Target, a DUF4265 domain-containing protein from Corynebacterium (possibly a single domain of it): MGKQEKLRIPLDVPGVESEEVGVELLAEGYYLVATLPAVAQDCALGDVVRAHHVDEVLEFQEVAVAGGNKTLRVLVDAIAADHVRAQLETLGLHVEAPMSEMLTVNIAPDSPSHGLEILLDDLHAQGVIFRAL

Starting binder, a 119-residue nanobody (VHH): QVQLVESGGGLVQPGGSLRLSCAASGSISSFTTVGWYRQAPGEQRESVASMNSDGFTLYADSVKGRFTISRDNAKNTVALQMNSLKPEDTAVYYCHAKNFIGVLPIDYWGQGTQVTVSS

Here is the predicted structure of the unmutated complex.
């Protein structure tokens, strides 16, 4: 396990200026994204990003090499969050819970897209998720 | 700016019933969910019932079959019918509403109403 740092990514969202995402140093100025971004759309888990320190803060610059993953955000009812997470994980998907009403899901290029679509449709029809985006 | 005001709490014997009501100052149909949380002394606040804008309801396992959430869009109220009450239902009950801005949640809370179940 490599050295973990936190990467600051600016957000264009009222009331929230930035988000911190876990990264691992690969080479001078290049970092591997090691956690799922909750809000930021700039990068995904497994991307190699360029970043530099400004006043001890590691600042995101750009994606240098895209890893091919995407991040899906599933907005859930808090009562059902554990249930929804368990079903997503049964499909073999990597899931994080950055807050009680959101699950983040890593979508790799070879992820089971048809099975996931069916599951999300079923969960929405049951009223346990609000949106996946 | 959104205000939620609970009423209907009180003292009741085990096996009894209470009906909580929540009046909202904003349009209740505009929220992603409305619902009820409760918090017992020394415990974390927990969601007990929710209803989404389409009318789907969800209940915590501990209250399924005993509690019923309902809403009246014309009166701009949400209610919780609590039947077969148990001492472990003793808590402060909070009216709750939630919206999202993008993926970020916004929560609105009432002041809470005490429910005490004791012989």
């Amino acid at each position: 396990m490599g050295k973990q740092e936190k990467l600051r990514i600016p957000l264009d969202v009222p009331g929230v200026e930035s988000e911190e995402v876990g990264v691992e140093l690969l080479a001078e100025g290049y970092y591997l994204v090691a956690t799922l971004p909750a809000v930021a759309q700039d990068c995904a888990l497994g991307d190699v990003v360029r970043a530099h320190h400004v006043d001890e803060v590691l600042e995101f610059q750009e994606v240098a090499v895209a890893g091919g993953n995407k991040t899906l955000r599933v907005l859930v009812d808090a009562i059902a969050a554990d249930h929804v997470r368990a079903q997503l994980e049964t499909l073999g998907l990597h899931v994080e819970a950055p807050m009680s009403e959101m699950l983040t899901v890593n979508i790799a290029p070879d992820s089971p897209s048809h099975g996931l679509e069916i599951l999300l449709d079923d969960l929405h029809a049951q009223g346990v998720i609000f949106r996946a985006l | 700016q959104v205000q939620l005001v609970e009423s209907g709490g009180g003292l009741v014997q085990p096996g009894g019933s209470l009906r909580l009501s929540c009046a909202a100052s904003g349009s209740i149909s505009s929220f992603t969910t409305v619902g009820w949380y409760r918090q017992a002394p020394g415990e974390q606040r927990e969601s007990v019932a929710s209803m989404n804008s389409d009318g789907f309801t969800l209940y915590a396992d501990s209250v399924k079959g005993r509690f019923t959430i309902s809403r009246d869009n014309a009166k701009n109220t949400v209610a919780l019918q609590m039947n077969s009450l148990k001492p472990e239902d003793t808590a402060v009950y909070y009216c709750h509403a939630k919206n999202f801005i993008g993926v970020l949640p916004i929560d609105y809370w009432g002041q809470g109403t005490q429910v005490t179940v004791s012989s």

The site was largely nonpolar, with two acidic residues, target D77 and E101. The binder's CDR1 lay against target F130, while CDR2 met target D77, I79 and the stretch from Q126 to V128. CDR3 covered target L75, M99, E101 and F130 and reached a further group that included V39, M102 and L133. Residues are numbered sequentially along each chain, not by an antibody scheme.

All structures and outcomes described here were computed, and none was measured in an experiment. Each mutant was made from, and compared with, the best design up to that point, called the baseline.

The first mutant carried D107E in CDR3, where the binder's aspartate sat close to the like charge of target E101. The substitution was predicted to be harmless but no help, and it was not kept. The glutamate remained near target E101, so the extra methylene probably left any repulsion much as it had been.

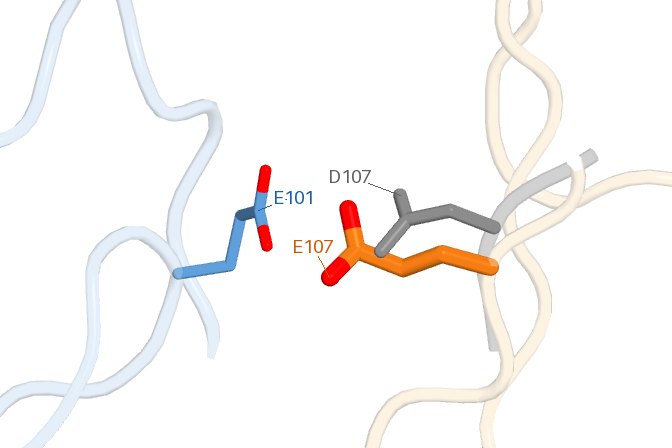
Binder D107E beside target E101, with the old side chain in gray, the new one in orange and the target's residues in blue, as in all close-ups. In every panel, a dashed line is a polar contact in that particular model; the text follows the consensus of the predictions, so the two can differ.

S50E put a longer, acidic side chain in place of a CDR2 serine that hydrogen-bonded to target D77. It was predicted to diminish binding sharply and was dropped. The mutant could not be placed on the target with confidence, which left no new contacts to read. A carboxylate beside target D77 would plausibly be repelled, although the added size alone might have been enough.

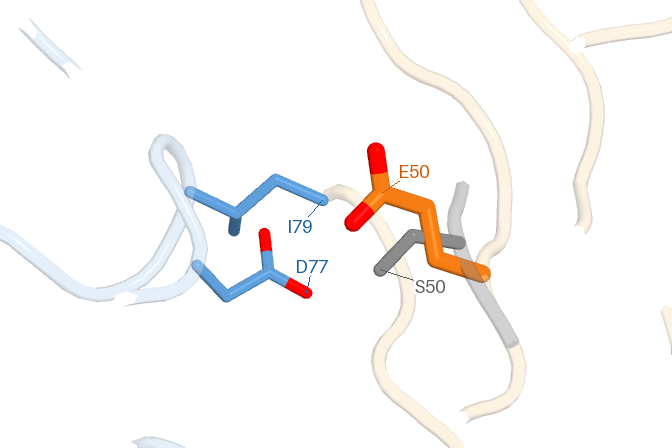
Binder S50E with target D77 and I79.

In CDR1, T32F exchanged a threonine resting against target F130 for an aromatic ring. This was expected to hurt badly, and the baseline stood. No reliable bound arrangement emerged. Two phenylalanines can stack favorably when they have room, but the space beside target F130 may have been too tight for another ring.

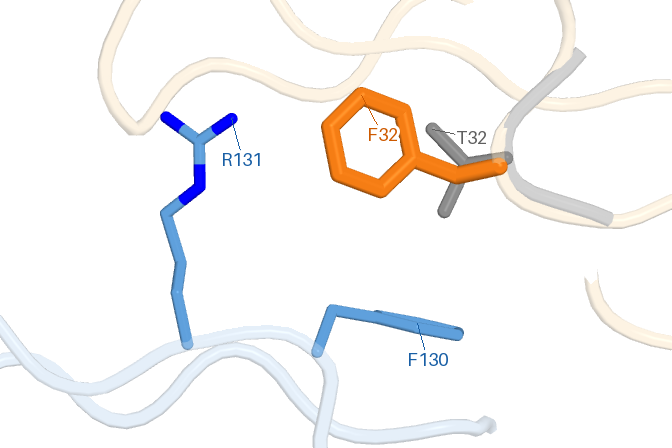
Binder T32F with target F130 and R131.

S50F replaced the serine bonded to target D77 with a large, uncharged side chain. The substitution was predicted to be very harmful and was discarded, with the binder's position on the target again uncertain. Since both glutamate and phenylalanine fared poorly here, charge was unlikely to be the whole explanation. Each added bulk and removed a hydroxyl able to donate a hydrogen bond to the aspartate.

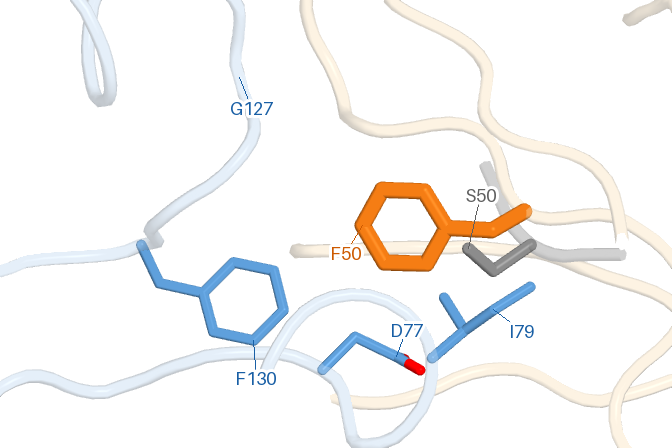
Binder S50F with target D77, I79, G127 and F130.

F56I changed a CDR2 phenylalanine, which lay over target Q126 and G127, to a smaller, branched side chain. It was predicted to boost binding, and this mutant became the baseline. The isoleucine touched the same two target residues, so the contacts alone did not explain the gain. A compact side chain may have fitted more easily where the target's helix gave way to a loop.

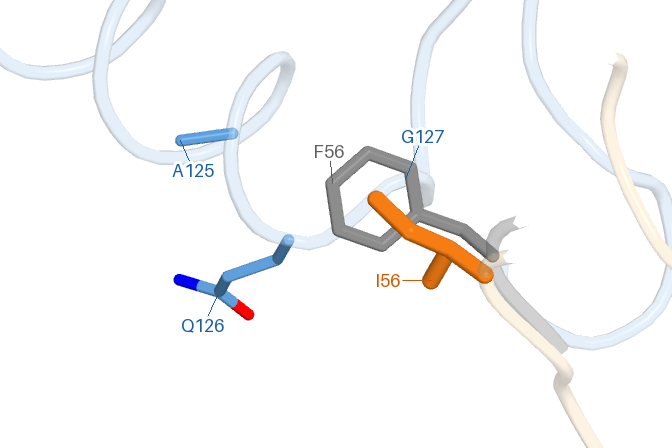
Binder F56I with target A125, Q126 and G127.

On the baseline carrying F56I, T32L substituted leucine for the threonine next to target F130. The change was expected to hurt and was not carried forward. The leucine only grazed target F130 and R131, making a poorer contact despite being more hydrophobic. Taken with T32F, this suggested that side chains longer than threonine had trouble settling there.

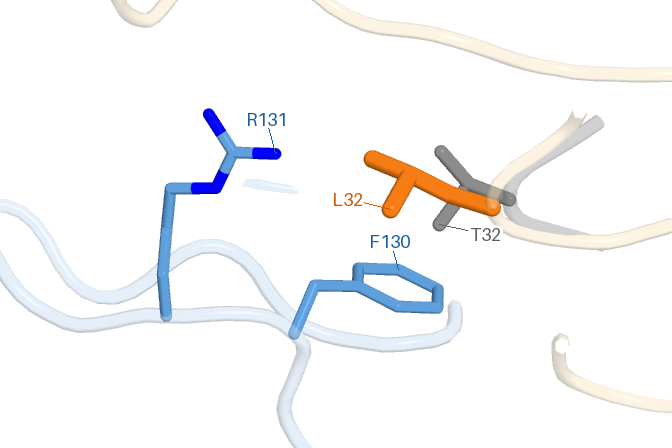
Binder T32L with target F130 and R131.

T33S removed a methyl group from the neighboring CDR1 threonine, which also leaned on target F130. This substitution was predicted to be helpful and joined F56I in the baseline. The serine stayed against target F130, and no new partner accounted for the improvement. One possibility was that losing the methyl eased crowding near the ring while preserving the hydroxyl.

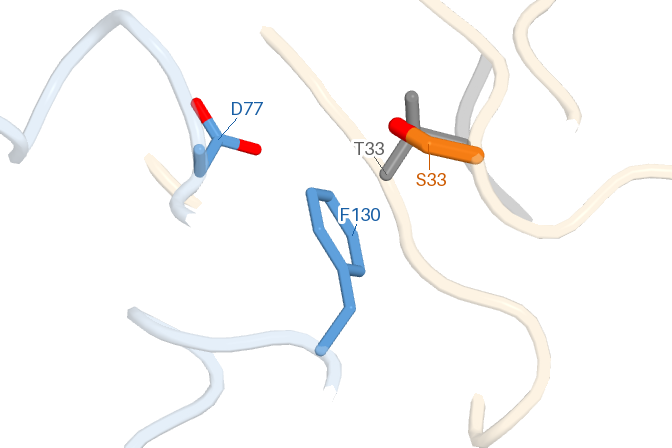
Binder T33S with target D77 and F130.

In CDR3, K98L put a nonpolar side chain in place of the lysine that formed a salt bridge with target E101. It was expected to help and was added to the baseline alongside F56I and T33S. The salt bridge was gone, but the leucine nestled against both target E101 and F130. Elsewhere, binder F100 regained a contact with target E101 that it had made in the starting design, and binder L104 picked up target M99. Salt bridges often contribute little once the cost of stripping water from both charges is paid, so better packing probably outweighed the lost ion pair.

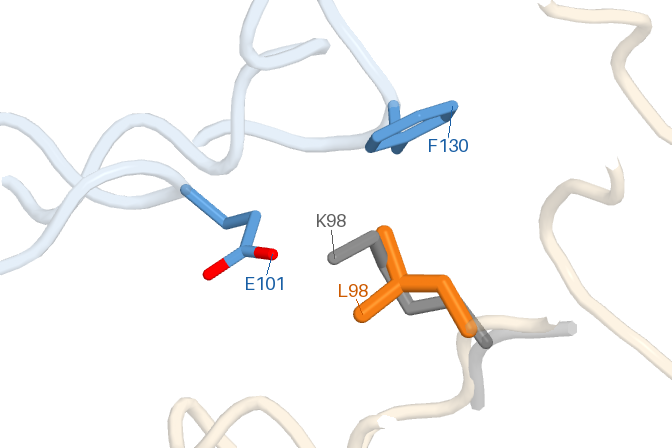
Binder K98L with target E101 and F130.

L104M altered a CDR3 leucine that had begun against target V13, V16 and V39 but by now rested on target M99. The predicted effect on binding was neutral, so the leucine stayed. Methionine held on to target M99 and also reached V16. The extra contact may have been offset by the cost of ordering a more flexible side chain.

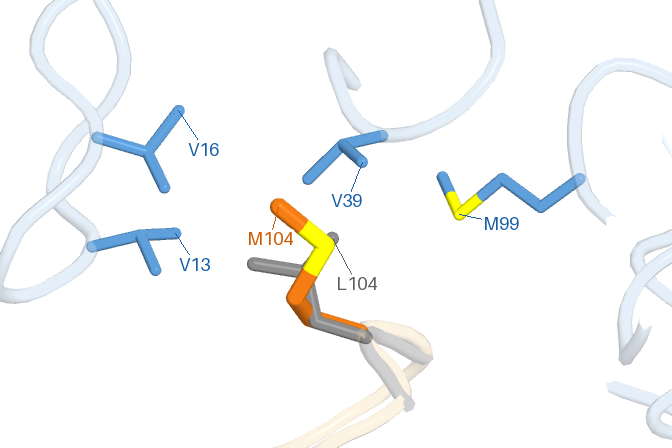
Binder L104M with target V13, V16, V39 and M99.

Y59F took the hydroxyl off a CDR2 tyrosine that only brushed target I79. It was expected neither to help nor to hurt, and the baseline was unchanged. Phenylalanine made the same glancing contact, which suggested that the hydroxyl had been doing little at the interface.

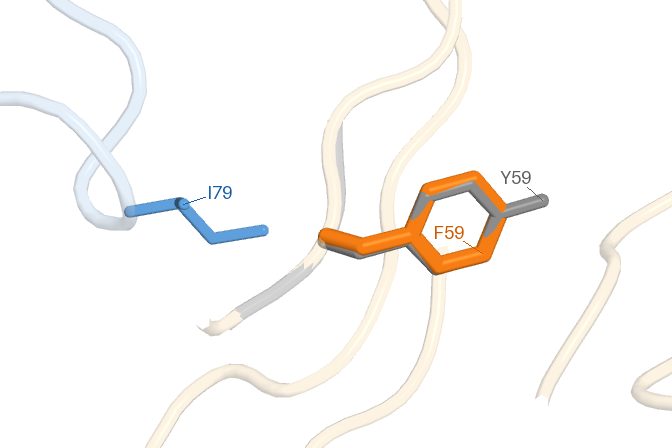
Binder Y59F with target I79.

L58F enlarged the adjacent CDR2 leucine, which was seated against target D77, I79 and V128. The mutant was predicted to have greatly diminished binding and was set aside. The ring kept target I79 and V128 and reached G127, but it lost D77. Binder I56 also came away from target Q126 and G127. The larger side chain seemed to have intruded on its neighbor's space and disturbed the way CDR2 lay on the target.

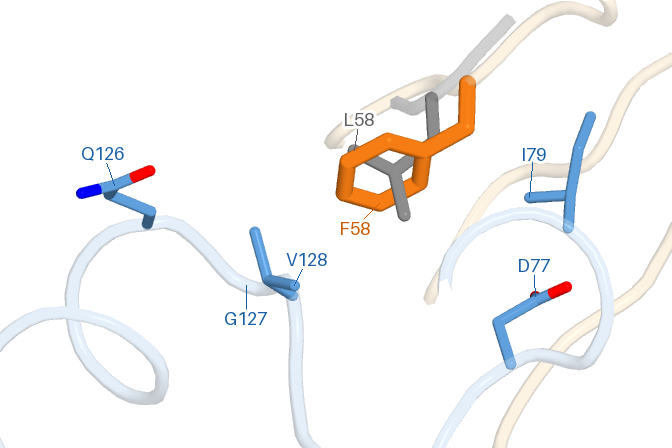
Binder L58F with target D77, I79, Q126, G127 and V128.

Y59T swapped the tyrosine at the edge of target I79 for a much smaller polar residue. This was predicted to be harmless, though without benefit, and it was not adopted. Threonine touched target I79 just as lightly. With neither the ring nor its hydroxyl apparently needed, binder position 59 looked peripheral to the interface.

* * * * * * *

# What the task requires
Among the records, find all lines that include the string "contacts" and return them.

# Result of the task
S50E put a longer, acidic side chain in place of a CDR2 serine that hydrogen-bonded to target D77. It was predicted to diminish binding sharply and was dropped. The mutant could not be placed on the target with confidence, which left no new contacts to read. A carboxylate beside target D77 would plausibly be repelled, although the added size alone might have been enough.
F56I changed a CDR2 phenylalanine, which lay over target Q126 and G127, to a smaller, branched side chain. It was predicted to boost binding, and this mutant became the baseline. The isoleucine touched the same two target residues, so the contacts alone did not explain the gain. A compact side chain may have fitted more easily where the target's helix gave way to a loop.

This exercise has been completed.